ANO DE LANÇAMENTO
2004 (EUA)
DIRETOR

Wiliam Butler

ELENCO
Joshua Leonard,
Natasha Lyonne
Lance Henriksen
Leslie Jordan
Patrika Darbo
Jordan Ladd
Mark Holton
Dendrie Taylor
Todd Stites
ROTEIRO

William Butler
Aaron Strongoni

SITE OFICIAL

Não divulgado

Duração

91 minutos

ESTRÉIA NO BRASIL:

2004 (vídeo)

DISTRIBUIDORA:

PlayArte Filmes

A CASA DOS HORRORES
(Madhouse)


Cunningham Hall um dia já foi uma respeitada casa de saúde, mas quando o estudante de medicina Clark Stevens aceita fazer estágio no hospital, logo percebe que hoje o lugar não passa de um hospício decadente com muitos pacientes e pouco dinheiro.

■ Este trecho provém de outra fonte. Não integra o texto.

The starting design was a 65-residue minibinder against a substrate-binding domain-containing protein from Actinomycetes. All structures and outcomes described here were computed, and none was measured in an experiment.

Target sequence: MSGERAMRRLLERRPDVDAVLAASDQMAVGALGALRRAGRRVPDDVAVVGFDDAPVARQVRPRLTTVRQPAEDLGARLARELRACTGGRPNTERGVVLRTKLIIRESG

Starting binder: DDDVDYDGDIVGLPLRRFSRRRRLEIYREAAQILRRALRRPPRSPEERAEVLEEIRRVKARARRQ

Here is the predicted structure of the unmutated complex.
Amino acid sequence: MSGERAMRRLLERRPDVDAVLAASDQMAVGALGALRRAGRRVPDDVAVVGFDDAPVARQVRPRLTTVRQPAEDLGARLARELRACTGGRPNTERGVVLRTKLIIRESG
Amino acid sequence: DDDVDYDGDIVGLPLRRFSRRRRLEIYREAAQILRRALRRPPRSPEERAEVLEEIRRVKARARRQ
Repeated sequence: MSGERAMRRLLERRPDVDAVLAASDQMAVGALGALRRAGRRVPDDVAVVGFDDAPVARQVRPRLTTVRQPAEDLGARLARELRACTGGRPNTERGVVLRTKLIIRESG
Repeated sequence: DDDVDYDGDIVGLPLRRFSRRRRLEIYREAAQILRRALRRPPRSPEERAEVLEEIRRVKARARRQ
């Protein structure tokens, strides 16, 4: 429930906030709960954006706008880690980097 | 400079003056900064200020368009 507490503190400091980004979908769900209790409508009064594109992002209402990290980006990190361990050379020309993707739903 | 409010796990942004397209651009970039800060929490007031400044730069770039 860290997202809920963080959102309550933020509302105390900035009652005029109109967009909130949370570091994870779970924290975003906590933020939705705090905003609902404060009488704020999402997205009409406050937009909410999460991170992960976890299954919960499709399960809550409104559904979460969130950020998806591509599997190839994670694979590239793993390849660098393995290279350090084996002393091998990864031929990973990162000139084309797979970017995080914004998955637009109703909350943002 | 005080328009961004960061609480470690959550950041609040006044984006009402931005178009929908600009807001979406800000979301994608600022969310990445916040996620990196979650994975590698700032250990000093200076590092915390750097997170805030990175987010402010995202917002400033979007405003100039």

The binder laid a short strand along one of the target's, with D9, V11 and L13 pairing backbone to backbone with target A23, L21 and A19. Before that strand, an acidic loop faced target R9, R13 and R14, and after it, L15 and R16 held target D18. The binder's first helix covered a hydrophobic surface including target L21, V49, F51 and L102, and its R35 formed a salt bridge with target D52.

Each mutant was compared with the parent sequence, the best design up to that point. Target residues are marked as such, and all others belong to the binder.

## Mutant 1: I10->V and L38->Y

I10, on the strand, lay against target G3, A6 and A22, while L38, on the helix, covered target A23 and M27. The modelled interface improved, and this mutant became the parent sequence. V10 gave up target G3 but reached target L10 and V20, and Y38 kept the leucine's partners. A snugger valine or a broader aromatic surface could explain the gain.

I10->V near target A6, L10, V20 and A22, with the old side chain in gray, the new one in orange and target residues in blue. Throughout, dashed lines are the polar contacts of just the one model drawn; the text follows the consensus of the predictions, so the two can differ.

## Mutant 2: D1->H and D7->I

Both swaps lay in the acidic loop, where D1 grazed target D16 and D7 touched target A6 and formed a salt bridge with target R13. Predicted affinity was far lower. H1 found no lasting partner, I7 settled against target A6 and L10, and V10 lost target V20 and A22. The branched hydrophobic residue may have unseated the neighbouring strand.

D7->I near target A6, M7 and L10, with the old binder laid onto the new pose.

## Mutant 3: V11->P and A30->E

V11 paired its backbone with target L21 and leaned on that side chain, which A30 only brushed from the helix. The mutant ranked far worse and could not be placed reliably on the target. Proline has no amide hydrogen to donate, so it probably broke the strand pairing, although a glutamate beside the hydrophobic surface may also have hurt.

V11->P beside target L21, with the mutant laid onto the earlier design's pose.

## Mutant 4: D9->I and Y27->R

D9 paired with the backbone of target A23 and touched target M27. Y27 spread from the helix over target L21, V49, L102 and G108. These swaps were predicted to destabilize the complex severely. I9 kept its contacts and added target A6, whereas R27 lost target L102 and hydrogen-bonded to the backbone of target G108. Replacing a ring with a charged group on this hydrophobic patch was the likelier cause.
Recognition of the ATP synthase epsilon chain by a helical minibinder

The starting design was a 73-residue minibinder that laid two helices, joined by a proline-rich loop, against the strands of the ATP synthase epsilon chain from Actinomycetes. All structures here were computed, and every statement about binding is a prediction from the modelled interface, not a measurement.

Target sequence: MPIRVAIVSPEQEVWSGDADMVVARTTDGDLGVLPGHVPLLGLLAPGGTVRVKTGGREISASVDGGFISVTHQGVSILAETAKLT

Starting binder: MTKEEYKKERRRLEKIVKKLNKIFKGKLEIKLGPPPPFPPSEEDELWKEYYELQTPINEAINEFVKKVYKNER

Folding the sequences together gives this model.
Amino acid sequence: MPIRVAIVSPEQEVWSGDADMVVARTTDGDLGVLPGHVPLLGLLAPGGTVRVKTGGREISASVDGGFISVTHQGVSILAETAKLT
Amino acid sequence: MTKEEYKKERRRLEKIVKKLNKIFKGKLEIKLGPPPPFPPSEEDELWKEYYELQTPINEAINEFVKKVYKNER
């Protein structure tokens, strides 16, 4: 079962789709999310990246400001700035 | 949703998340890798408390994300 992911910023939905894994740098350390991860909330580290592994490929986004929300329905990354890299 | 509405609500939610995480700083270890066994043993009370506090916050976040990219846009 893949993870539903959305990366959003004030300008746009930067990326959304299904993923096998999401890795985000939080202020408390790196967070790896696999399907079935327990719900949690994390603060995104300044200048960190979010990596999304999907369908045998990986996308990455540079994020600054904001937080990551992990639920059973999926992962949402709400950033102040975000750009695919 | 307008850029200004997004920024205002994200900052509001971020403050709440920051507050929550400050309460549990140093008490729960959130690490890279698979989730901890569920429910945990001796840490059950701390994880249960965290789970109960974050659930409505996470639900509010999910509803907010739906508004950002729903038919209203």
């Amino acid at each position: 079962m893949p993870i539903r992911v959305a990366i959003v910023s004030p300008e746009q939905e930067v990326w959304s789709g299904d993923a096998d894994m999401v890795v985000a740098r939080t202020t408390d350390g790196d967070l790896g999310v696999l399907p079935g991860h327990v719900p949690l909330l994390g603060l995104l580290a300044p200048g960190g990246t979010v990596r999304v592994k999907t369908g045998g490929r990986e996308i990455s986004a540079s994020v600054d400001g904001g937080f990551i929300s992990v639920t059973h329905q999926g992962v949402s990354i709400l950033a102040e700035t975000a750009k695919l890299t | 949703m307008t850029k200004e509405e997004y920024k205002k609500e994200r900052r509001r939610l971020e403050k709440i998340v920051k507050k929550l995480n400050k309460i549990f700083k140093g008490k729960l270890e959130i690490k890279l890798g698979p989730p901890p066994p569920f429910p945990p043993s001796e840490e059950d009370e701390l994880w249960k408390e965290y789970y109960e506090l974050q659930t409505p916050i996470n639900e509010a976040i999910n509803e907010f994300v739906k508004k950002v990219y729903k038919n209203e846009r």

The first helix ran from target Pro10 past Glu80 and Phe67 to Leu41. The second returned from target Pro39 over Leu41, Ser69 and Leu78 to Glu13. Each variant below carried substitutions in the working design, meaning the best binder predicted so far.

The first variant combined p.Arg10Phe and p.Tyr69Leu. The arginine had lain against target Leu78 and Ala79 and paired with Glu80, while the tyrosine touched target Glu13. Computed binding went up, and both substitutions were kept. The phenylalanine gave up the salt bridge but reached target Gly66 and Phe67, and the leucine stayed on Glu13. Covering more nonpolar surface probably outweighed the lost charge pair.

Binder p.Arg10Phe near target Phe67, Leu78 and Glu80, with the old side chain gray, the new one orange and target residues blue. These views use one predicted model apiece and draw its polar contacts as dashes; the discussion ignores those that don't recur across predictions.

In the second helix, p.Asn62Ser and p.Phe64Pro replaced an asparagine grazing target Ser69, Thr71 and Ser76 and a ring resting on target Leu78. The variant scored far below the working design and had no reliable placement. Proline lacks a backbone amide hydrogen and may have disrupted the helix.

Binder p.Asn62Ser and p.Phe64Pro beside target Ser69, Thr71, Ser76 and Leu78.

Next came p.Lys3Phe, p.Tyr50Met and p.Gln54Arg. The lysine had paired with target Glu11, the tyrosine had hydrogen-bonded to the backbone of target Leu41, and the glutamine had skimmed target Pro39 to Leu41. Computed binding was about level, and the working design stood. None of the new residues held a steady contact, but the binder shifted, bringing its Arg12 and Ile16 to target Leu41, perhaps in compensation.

A casa é dirigida pelo rígido Dr. Franks, que apresenta Clark ao amável Dr.Morton, à terrível enfermeira Hendricks e à jovem Sara, a enfermeira que lhe mostra todo o sanatório, inclusive o subsolo conhecido como O Manicômio, onde ficam os pacientes perigosos. Quando um desses internos ataca Clark, o segurança chamado Drake salva sua vida, mas o adverte para manter-se longe dali. Coisas estranhas acontecem e, de alguma forma, Clark sabe que há mais em Cunningham Hall do que os olhos podem ver. A casa tem um passado sobre o qual ninguém quer falar. Mas, assim que começa a ver a imagem do menino que muitos dizer assombrar o lugar, Clark começa a questionar sua própria sanidade...

CRÍTICAS

Quando eu era mais novo e tinha um videogame Master System, teve uma época onde o “jogo do momento” se chamava “Strider”. Era um sucesso dos fliperamas e foi o primeiro jogo para Mega Drive com 8 Mega de memória (um luxo!). A versão para Master era considerada, pelas revistas especializadas, como um dos grandes jogos daquele ano. Ao finalmente colocar minhas mãos no cartucho, a decepção foi inevitável: o “jogo do ano” era fácil demais, feio e um tanto sem graça. Tive uma decepção semelhante com o filme MADHOUSE, produção deste ano lançada no Brasil com o título A CASA DOS HORRORES - ignorando o fato que o filme se passa num manicômio, daí o título original, CASA DE LOUCOS.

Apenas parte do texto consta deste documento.